Similarly, other policies in this category provide the EPA with funding for grants to reduce various kinds of air pollution and curb hazardous material usage.
Individual Clean Energy Incentives
The IRA provides various tax credits to incentivize clean energy use and energy efficiency in American households.
Program | Estimated Spending (2022-2031, millions) |
---|---|
Residential Clean Energy Credit | $22,022 |
Nonbusiness Energy Property Credit* | $12,451 |
New Energy Efficient Home Credit* | $2,043 |
Energy Efficient Commercial Buildings Deduction | $362 |
Total | $36,878 |
*Indicates extensions or modifications of existing credits.
The Residential Clean Energy Credit, accounting for $22 billion in spending, provides a 30% credit on the cost of residential clean energy equipment. This includes rooftop solar panels, geothermal heating systems, small wind turbines, and battery storage systems.
The Nonbusiness Energy Property Credit, now known as the Energy Efficient Home Improvement Credit, offers up to $3,200 annually for energy efficient home upgrades, including insulation, heat pumps, efficient doors, and more.
Clean Manufacturing Tax Credits
Besides energy generation, the IRA incentivizes domestic manufacturing of clean technologies with the following credits:
Program | Estimated Spending (2022-2031, millions) |
---|---|
Advanced Manufacturing Production Credit | $30,622 |
Extension of the Advanced Energy Project Credit | $6,255 |
Total | $36,877 |
The Advanced Manufacturing Production Credit is a tax credit for the domestic production of solar and wind energy components, inverters, battery components, and critical minerals. The credit for critical minerals is permanent, unlike credits for other items, which will phase out in 2032.

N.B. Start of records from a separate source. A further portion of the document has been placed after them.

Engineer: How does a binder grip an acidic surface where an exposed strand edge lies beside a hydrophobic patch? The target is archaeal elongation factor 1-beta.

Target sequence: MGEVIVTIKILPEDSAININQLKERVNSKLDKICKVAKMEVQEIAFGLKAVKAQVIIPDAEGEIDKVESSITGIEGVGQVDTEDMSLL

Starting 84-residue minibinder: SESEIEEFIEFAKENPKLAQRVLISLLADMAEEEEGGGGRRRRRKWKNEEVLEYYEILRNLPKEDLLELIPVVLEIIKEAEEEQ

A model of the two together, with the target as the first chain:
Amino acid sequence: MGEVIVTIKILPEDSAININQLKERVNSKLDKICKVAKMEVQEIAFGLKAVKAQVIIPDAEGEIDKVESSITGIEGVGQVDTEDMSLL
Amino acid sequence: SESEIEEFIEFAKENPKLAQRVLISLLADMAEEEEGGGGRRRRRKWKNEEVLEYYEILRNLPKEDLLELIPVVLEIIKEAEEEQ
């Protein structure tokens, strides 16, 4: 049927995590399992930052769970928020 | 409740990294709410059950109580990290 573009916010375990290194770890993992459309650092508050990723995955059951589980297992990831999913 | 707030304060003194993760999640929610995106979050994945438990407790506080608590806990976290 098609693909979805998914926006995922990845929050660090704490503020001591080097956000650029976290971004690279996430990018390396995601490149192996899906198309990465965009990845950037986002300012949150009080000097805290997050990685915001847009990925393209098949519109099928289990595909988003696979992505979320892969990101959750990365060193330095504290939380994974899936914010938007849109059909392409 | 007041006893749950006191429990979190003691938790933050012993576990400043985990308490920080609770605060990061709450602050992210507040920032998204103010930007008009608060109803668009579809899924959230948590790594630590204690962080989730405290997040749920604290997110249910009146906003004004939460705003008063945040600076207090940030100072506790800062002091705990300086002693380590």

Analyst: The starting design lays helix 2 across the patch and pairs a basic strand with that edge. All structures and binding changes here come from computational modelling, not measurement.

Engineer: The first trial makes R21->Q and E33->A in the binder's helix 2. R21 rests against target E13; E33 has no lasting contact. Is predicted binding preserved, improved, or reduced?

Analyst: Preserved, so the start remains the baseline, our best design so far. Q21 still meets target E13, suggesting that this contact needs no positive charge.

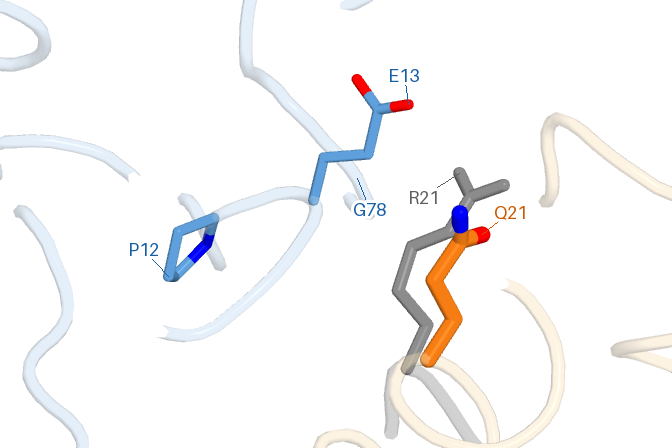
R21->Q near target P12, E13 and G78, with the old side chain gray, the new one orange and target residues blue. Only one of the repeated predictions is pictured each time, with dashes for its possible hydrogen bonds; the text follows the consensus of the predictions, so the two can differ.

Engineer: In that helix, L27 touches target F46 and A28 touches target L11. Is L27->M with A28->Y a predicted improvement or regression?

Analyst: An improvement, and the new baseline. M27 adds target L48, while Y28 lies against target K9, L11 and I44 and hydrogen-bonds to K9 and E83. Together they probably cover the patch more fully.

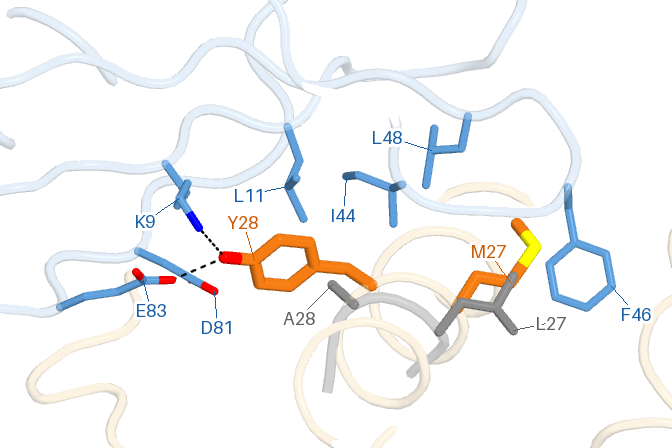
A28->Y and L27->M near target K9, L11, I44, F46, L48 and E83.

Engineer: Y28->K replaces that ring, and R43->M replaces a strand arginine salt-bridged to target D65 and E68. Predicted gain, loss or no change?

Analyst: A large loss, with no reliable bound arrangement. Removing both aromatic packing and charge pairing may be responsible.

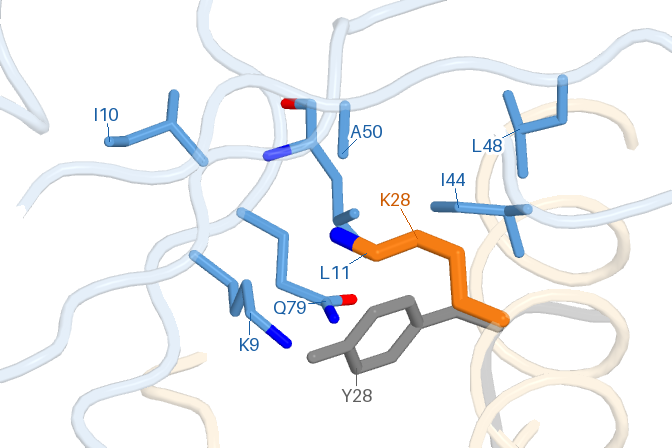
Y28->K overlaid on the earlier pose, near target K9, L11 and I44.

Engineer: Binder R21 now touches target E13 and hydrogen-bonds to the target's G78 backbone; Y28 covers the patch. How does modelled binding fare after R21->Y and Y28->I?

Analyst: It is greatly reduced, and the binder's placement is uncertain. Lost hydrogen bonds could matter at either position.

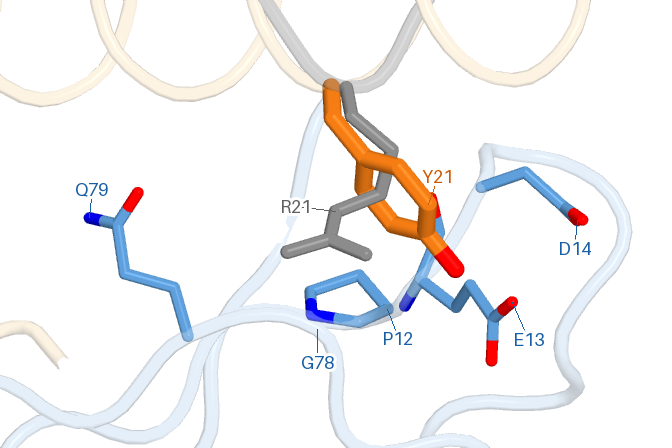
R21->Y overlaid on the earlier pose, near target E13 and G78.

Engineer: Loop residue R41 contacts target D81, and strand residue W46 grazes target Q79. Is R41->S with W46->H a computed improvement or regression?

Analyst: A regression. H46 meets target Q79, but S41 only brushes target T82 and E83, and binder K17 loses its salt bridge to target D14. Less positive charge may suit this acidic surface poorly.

Other Climate Funding in the IRA
In addition to the policies above, the IRA sanctions another $116 billion for clean energy and climate programs.
This includes incentives for clean hydrogen production, electric vehicle purchases, and alternative fuels. Furthermore, the Department of Energy receives around $9.8 billion for clean energy innovation and infrastructure loan and grant programs.
The act also invests in environmental conservation and rural development. It includes an estimated $9.6 billion in assistance for rural electric cooperatives, along with other incentives for energy efficiency and renewable energy.
With billions in climate funding, the Inflation Reduction Act is set to provide a significant boost to America’s clean energy plans. According to an assessment by the Department of Energy, the IRA could help reduce economy-wide GHG emissions to 40% below 2005 levels by 2030, marking a major milestone on the road to net-zero.